The charity has a second strand to its mission – to provide an ambitious programme of financial education within schools and colleges to equip the future generation with the knowledge and confidence needed to make good financial decisions throughout their lives. Combining fair trading and financial education creates a virtuous circle that benefits both; leading to trusted companies, providing better products, to financial educated customers.

By 2023 the mark had garnered support from 20% of building societies, 3 already proudly displaying the FairLife Mark in branches, on web pages and in marketing material, enjoying the benefits of a highly visible logo synonymous with trust.
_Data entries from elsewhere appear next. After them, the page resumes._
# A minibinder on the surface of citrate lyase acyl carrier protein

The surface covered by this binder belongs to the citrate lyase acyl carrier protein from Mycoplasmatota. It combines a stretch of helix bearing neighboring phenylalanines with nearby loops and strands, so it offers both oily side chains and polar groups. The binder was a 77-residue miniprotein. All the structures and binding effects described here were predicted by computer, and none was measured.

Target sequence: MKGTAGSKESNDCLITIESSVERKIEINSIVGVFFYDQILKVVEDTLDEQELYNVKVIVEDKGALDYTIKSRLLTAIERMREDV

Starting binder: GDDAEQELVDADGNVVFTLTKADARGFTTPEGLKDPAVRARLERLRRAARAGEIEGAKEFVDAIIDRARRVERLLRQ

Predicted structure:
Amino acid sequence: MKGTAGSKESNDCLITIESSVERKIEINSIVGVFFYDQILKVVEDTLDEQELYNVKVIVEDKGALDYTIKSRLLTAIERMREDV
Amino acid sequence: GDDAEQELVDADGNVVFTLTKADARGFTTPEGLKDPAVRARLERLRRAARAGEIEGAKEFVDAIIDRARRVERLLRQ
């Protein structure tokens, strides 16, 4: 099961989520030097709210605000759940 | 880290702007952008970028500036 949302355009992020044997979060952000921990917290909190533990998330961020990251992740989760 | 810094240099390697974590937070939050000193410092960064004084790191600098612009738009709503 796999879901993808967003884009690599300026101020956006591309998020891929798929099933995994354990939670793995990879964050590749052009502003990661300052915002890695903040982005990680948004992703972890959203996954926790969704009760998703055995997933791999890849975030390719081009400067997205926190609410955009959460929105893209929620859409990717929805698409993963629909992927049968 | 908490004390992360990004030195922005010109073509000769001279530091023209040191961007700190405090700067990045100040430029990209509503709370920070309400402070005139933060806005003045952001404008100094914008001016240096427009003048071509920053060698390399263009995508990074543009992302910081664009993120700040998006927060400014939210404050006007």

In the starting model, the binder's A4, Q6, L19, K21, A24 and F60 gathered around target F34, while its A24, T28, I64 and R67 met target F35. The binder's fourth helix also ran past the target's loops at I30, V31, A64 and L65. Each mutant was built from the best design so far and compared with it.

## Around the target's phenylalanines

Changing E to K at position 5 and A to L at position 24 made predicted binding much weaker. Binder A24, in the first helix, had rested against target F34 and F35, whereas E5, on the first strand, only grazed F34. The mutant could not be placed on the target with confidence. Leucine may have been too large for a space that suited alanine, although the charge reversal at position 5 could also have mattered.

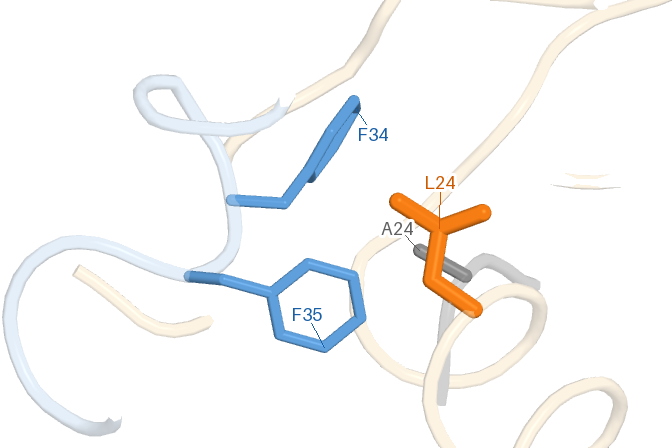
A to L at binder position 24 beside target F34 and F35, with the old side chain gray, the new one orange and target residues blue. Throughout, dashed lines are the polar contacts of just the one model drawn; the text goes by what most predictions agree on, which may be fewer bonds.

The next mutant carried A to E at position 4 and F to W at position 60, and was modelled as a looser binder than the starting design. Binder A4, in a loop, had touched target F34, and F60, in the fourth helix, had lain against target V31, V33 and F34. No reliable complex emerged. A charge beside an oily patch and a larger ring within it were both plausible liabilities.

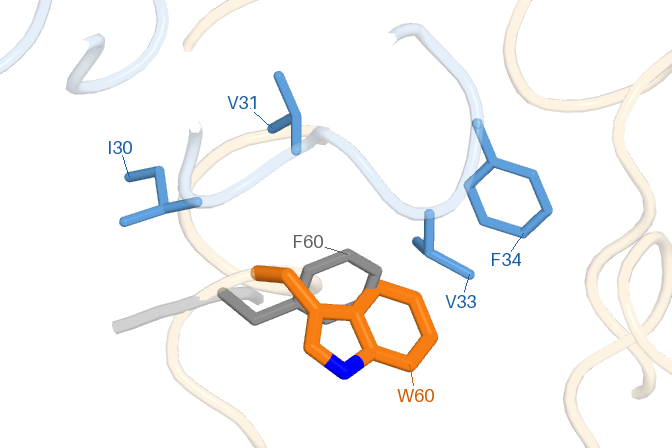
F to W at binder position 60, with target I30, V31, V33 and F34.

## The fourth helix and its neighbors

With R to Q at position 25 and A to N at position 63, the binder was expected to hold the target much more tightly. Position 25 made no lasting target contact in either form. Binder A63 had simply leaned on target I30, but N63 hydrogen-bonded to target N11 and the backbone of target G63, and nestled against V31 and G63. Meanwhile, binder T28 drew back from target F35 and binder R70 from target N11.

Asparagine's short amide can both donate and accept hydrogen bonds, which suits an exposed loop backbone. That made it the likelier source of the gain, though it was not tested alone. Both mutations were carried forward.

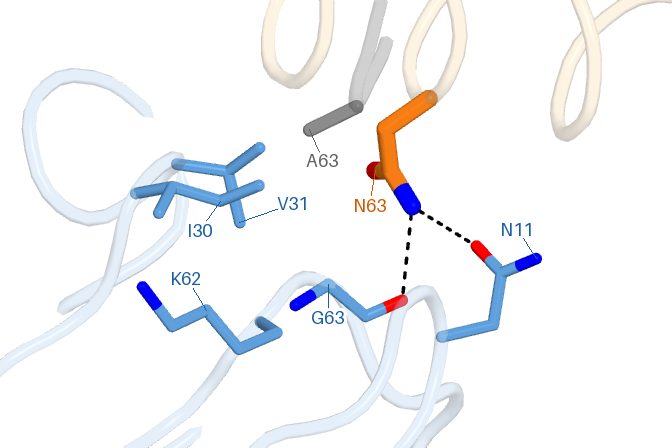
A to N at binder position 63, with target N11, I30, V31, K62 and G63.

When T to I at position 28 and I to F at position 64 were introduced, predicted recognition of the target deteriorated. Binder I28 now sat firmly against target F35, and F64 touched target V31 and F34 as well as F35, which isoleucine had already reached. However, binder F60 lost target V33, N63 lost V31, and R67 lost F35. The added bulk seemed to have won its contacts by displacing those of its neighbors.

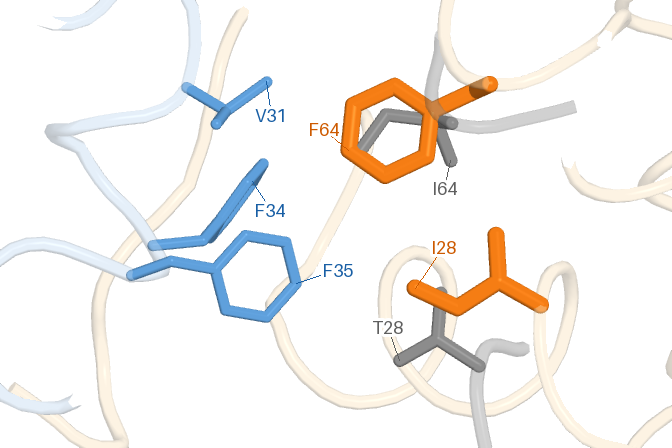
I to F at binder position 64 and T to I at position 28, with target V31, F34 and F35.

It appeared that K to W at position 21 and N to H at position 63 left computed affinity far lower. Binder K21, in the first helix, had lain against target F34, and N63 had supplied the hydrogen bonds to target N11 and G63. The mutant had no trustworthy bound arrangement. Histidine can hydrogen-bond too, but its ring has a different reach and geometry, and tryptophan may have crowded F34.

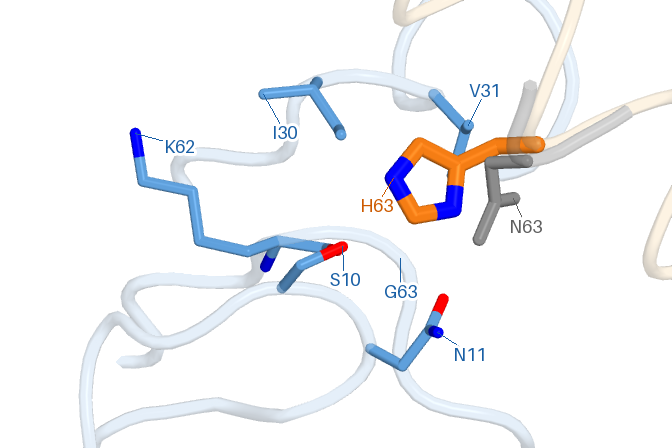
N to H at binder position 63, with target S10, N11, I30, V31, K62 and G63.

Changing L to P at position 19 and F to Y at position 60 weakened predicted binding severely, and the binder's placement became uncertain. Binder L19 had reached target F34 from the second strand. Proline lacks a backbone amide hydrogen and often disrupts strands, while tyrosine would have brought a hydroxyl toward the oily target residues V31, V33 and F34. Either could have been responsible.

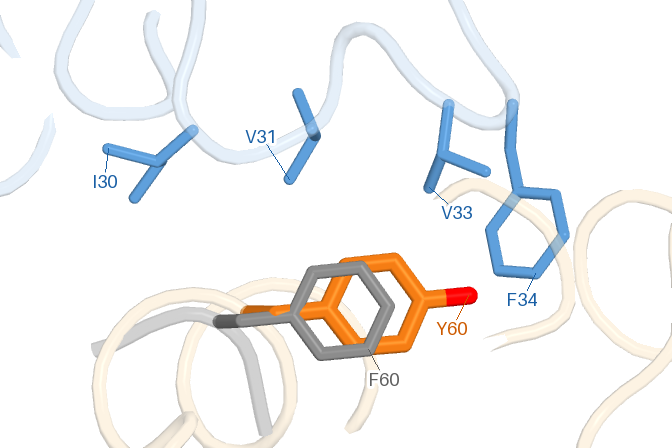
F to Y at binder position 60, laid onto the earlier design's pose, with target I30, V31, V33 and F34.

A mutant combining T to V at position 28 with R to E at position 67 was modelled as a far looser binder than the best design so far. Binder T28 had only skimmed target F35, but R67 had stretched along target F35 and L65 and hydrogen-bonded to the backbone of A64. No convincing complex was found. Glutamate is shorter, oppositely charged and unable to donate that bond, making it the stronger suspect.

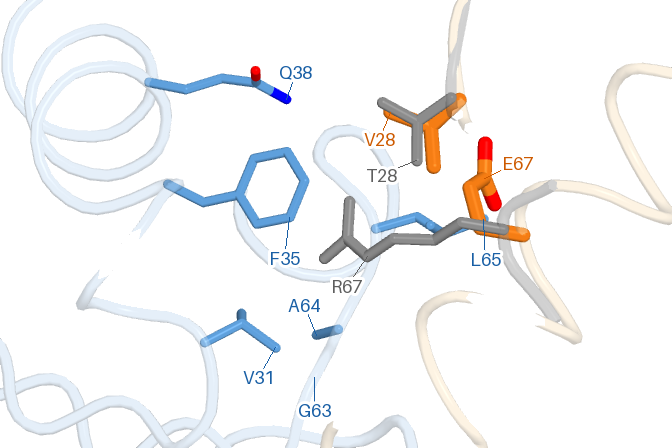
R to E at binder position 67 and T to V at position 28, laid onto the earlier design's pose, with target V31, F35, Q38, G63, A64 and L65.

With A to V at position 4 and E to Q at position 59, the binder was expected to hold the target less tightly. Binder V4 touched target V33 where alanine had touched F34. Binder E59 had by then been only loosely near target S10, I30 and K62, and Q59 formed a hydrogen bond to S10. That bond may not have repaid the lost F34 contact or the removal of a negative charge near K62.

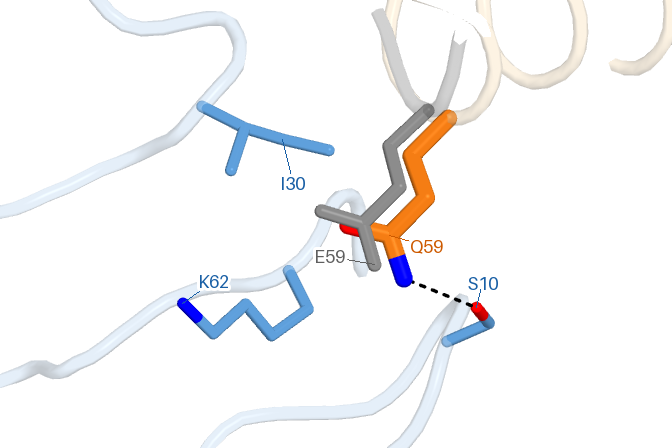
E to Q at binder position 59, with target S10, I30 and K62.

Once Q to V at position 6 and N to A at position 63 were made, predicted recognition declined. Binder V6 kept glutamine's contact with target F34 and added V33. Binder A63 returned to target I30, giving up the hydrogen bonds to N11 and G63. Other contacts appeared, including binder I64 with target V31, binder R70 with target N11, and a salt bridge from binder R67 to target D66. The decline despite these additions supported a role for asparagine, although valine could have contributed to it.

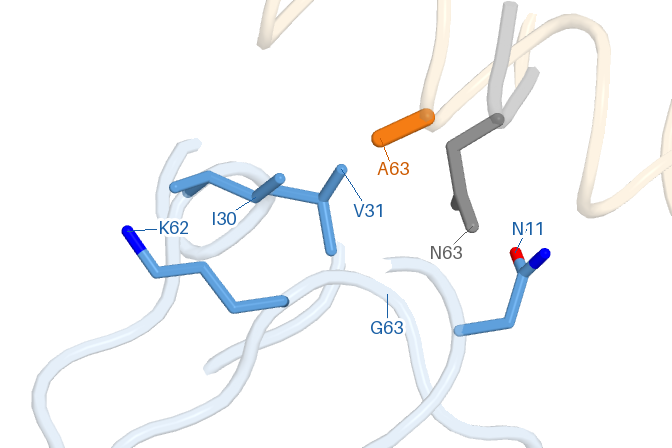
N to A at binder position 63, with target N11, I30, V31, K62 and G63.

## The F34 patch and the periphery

A third of ABCUL credit unions had also made the pledge complimenting support from the wider industry.  

With the advent of the new consumer duty and trust being acknowledged as central to good customer outcomes interest in the mark has grown.  As a result, 2024 looks to be an even busier year with more firms joining the FairLife family and with an expanded marketing campaign planned to raise awareness of the mark.

Driven by social purpose, the sector leads the industry for customer satisfaction, regulatory compliance and trust, so it can be hugely beneficial to advertise this to current and future members to help boost sales and loyalty.

We hope that most BSA members will support the FairLife Mark before the status of Founding Member is removed. Giving them the maximum benefit today and evidencing long into the future how a mark destined to become a household name owes its heritage to BSA members and their mutual ethos.